Now, in the summer of 2009, just three years after Crocs rocketed up, it’s hard to find a pair on anyone over the age of 10. Wandering around the Mall, the White House and the Capitol over the last week, I saw plenty of tourists strolling in flip-flops, sneakers, business shoes — and only a handful of Crocs. A few years ago, it would have been impossible to walk a block through downtown without spotting them in some garish color.

“So many things happened to have their growth be on such an unrealistic path that when the economy pulled back, they had just figured out how to make more — and they needed less,” Polk said. “You couldn’t sustain that fairy dust thing. There’s just no reason why such a large percentage of the families in America needed to have half a dozen pairs under their kids’ beds.” (Incidentally, while Polk is still selling shoes, he’s no longer on Boulder’s City Council. He served one term, thanks to his Croc-walking campaign, but didn’t seek reelection after he was arrested for marijuana possession in 2006.)

Now in its death throes, Crocs has turned to more and more exotic styles. There’s the Santa Cruz, vaguely modeled on classic espadrilles  – a pair of which, in full disclosure, I must cop to owning. There are boots, known as the Nadia. There are models with high heels, and golf shoes. There is even a whole run of Crocs lined with fur, known as the Mammoth, which Salon’s Rebecca Traister sheepishly admitted to purchasing for her boyfriend.

But if Crocs is to survive its debt burden, it may have to retrench, getting back to basics and its core market — the chefs, the nurses and the others who bought the shoes in the early days, as well as kids, who retailers say like the shoes because they don’t need help tying them. The new CEO, John Duerden, has indicated as much, saying the company knows there’s still a market out there for its products and is taking steps to slim down to make sure Crocs can serve it. When pressed, though, he’s also defended the recent diversification. “We currently have more than 120 styles of casual, comfortable footwear, including sandals, boots, heels, wedges, flats and functional footwear for people who work on their feet or who have foot or back problems, along with our signature clogs,” Duerden wrote in a snippy post on the company’s blog after the Washington Post reported on its financial problems.

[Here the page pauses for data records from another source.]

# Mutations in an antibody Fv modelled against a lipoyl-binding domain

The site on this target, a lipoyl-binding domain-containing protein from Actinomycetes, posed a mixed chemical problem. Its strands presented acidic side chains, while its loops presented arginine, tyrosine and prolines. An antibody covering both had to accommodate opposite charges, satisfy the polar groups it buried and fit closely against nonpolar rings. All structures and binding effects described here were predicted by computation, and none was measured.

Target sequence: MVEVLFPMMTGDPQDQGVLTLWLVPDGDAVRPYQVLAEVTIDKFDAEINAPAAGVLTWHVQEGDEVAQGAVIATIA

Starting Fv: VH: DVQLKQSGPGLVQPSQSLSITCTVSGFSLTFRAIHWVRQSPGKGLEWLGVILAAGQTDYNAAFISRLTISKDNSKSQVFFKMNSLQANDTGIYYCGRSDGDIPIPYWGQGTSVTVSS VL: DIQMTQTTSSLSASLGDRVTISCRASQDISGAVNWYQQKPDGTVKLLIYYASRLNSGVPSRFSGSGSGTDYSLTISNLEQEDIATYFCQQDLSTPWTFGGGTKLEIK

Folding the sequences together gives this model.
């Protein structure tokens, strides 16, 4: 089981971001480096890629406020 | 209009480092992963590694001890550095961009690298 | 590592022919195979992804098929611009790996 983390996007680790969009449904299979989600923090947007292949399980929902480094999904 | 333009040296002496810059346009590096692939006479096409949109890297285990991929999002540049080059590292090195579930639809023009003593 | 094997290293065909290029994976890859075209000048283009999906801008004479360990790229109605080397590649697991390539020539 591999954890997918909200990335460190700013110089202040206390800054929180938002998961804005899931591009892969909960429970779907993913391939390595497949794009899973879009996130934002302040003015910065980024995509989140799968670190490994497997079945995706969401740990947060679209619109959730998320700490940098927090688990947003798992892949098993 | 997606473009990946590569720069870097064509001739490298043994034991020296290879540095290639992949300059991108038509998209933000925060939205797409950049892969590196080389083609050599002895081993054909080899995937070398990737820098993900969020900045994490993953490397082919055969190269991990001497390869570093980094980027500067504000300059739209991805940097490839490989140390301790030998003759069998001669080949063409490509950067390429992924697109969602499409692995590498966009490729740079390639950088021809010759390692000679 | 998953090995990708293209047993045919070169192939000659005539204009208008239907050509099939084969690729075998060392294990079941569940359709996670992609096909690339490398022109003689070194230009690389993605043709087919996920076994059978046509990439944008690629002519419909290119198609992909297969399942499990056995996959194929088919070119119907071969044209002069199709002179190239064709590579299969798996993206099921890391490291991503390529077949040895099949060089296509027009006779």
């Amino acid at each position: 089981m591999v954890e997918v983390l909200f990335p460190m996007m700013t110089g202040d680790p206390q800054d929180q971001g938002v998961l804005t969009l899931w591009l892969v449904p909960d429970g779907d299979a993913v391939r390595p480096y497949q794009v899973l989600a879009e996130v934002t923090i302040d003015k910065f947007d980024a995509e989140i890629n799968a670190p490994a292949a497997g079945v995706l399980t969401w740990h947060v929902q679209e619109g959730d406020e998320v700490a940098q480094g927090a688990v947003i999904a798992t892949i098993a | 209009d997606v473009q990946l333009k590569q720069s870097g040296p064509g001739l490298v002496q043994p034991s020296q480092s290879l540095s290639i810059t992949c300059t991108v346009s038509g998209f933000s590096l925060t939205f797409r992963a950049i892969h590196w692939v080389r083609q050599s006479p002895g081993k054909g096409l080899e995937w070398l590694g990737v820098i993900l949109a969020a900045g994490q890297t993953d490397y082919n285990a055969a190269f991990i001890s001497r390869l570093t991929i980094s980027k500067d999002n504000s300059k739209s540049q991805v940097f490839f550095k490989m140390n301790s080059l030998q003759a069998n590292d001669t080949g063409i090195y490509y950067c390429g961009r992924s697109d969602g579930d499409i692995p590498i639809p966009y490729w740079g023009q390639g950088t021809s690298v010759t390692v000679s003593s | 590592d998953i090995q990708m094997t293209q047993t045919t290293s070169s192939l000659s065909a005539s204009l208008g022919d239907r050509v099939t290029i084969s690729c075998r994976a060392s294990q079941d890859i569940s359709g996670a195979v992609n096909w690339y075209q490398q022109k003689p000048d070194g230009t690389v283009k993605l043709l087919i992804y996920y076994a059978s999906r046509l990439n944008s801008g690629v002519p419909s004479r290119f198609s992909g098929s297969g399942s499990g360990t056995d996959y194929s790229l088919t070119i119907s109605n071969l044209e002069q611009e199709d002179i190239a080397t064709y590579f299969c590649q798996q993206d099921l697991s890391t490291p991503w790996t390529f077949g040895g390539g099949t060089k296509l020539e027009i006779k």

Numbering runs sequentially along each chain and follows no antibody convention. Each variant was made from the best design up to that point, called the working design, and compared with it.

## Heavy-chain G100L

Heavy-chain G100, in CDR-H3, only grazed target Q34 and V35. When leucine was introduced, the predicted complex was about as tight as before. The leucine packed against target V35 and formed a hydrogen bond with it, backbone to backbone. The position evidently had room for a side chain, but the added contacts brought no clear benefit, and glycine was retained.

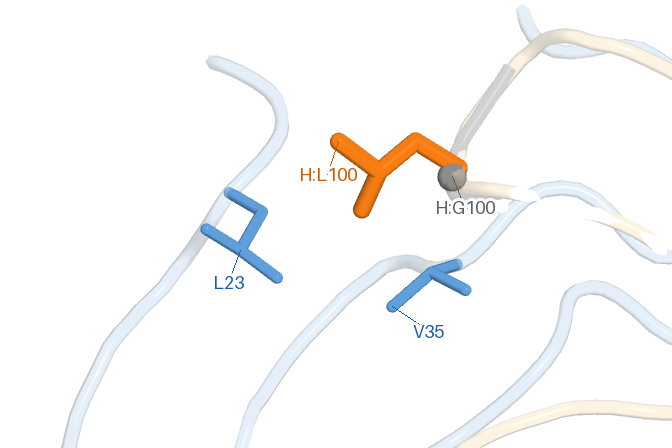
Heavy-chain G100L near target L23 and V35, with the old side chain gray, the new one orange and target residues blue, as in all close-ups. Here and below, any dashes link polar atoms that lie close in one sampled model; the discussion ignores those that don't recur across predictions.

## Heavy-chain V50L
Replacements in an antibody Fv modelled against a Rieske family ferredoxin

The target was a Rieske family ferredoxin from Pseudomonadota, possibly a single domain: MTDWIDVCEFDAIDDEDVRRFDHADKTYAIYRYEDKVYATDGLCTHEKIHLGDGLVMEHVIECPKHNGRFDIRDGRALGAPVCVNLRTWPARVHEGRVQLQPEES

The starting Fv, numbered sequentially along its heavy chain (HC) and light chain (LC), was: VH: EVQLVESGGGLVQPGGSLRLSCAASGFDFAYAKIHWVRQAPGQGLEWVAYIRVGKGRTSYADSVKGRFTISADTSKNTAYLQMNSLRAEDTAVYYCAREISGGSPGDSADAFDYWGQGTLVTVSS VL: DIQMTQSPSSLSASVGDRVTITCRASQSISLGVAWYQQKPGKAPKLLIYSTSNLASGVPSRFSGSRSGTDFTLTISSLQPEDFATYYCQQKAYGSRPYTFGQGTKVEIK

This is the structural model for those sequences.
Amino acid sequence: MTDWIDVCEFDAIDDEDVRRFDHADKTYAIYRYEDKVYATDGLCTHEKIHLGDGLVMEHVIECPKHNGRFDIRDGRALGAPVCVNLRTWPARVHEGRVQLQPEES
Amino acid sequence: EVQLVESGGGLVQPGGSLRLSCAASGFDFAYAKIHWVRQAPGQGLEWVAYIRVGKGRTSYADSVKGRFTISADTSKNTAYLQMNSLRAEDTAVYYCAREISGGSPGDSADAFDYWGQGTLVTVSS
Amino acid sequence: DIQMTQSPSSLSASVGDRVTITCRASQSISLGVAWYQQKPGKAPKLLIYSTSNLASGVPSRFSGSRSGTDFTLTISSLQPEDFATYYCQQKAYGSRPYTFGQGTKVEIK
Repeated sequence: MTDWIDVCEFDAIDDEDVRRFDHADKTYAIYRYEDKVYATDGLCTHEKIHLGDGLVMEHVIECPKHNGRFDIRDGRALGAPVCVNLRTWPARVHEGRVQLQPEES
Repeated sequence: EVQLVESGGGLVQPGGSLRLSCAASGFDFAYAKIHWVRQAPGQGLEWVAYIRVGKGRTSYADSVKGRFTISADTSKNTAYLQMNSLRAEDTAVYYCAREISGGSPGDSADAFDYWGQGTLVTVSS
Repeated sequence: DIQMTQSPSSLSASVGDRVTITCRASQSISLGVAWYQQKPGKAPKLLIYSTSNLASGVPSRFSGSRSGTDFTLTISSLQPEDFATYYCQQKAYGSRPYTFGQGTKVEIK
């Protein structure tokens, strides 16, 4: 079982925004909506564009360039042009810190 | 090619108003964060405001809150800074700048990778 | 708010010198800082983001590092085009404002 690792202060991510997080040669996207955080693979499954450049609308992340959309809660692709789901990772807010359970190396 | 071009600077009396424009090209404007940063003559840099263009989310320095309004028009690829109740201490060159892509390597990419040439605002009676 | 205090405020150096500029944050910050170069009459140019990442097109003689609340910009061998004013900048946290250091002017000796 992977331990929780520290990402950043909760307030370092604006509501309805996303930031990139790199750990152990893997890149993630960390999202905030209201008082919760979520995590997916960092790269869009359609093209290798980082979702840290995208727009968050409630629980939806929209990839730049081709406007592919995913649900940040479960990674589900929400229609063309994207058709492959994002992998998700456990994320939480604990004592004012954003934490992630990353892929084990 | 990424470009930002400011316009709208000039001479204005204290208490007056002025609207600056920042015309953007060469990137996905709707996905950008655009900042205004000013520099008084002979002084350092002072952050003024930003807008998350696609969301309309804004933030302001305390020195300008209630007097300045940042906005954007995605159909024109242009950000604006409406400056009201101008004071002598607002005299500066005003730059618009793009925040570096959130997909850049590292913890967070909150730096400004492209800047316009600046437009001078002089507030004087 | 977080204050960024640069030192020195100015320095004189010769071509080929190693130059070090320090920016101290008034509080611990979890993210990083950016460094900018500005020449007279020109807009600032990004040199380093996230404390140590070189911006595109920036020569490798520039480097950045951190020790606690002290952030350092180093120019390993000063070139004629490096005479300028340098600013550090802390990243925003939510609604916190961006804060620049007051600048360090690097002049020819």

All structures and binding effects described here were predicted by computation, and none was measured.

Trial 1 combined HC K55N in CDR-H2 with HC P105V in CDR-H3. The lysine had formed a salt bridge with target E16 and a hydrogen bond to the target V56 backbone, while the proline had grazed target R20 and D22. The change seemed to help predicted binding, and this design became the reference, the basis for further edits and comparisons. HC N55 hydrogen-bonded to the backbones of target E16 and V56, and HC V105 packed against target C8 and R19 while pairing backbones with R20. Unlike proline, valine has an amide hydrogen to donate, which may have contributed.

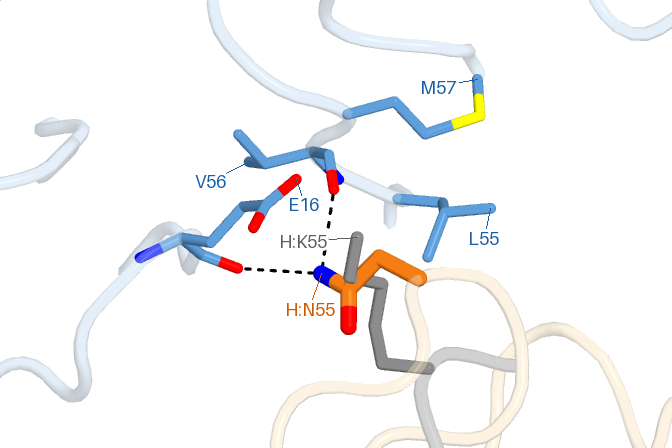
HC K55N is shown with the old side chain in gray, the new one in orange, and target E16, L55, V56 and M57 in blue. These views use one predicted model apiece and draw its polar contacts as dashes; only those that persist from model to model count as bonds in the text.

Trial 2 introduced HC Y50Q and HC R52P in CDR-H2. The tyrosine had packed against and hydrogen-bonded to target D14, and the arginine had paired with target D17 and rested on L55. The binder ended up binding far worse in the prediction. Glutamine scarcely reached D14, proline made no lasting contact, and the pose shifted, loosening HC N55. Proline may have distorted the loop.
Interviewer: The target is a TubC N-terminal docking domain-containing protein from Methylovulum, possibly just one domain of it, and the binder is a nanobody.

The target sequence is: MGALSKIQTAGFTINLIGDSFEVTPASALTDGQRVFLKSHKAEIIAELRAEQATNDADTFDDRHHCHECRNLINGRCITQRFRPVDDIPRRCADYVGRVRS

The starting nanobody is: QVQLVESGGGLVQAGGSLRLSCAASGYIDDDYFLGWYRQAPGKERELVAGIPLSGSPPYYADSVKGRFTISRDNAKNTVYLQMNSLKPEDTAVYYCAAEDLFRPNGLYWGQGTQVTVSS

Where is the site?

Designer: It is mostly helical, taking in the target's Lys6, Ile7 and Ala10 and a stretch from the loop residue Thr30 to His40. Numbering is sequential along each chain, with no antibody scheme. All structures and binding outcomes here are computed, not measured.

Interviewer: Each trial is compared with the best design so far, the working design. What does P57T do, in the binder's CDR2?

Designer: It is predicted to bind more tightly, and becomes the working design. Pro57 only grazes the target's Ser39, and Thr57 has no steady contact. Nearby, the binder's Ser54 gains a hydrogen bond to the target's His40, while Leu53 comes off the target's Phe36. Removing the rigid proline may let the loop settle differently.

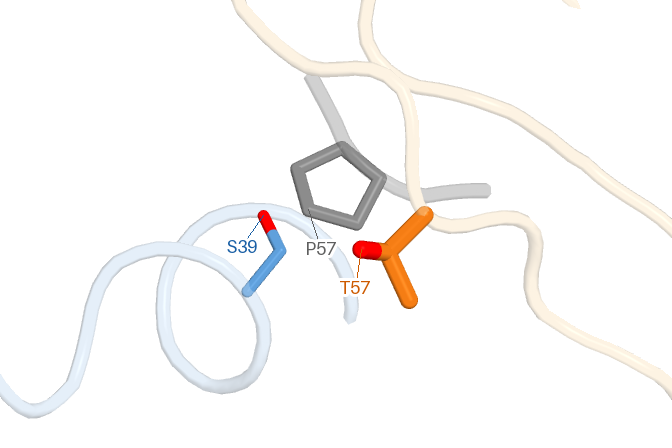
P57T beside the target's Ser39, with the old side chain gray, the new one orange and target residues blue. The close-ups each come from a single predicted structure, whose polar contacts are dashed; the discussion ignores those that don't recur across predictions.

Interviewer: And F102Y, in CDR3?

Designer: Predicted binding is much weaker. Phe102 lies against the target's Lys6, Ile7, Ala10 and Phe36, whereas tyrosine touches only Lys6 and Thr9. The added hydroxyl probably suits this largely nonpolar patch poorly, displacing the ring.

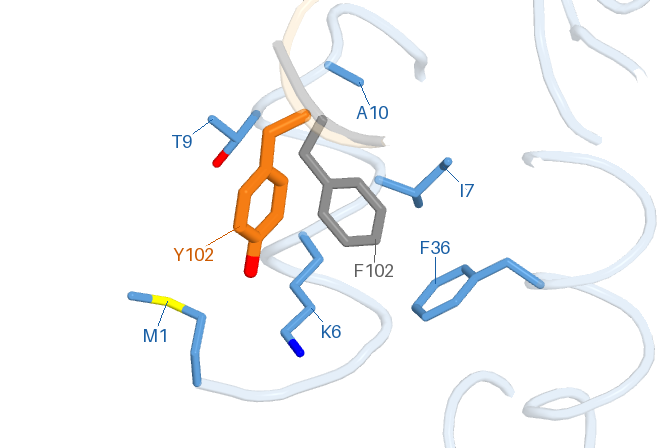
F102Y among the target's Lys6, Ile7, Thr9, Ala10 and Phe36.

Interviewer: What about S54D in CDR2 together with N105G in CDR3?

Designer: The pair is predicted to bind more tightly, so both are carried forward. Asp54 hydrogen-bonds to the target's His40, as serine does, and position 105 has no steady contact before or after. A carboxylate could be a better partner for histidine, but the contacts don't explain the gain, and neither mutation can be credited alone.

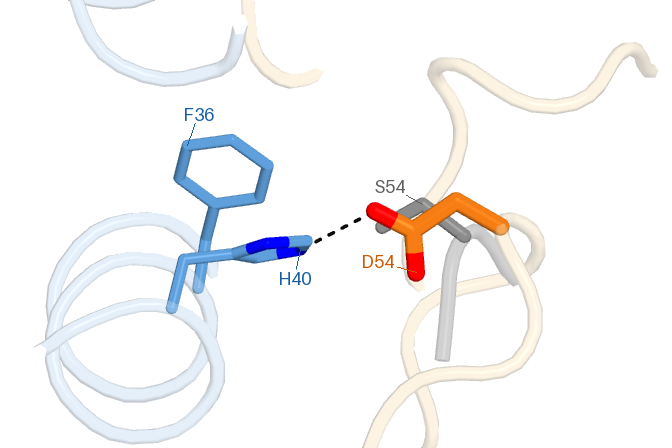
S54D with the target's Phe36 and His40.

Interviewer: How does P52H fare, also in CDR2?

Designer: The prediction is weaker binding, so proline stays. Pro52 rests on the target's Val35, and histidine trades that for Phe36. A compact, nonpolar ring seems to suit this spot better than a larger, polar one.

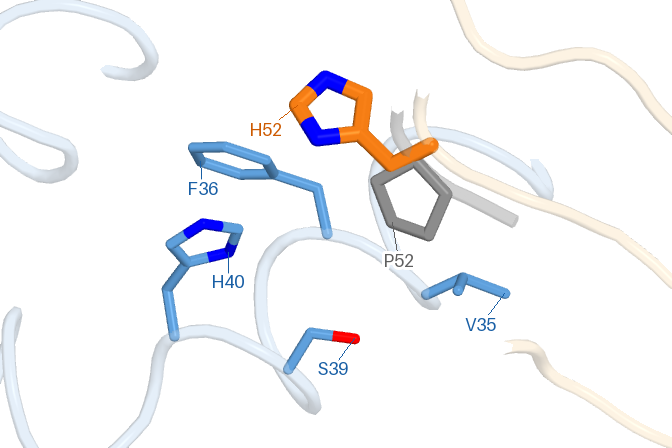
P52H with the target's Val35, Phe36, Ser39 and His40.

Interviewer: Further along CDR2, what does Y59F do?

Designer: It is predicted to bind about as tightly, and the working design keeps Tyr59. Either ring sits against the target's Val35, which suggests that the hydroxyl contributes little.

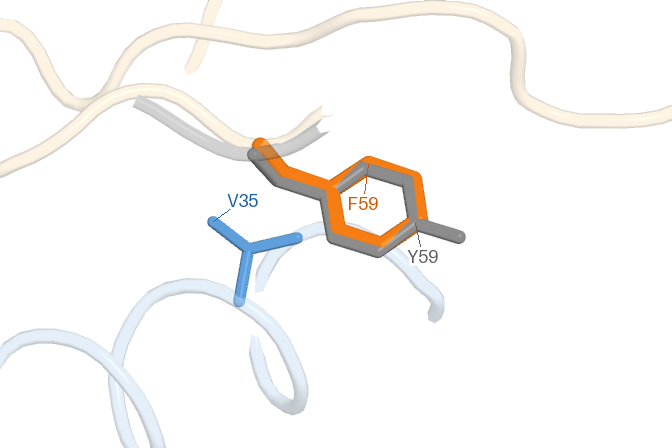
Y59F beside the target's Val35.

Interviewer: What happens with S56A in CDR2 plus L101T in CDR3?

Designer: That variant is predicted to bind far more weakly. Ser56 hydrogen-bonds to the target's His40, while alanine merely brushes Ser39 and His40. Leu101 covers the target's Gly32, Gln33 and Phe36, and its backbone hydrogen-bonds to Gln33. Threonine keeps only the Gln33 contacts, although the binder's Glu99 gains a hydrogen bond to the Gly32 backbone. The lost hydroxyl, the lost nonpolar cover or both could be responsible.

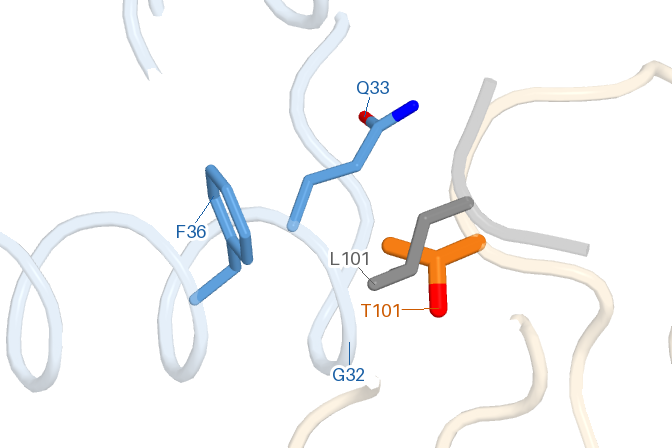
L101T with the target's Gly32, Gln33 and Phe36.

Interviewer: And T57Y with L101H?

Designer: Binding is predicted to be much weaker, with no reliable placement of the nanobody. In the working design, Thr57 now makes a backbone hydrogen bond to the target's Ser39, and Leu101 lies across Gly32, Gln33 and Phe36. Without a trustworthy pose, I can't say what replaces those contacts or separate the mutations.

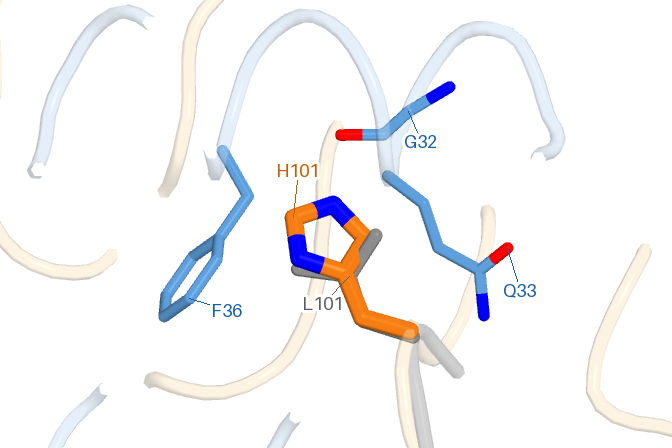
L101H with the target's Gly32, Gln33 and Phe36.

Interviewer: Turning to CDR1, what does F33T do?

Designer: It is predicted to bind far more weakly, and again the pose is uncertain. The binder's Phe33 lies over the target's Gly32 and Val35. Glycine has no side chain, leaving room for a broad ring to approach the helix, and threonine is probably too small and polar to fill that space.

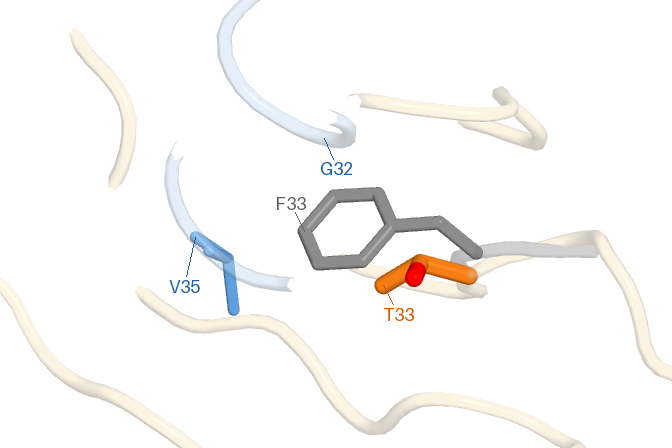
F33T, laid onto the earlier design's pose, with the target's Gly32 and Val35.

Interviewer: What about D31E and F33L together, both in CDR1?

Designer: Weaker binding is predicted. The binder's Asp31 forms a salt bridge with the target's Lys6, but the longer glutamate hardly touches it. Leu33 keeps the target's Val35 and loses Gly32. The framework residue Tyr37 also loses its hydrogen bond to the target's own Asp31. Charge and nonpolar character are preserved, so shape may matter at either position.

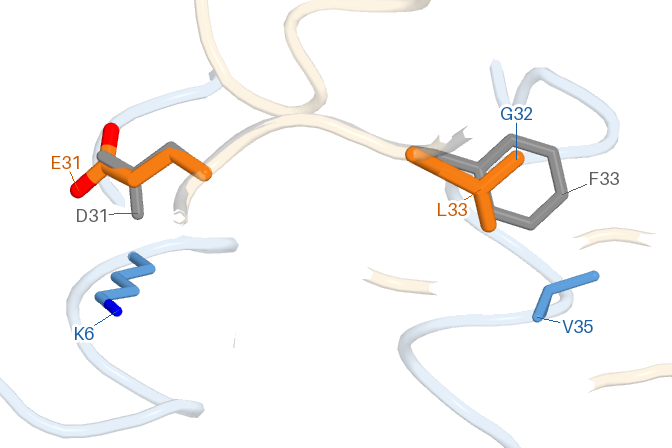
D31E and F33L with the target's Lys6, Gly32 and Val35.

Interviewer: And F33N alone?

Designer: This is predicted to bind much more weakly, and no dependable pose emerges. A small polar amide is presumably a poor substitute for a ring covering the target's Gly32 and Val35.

Regardless, the Crocs Inc. we all knew and loved — or hated — a few years ago seems to be a thing of the past. Either the classic Crocs shoes will be sold, quietly, to niche markets, or the company will turn itself into just another anonymous manufacturer of cheap, more or less well-made footwear that looks indistinguishable from anything else on anyone’s feet. And all those brightly colored, indestructible marvels will, one day, clog up our landfills. And future archaeologists will find them and say, “Wow. These are some ugly shoes.”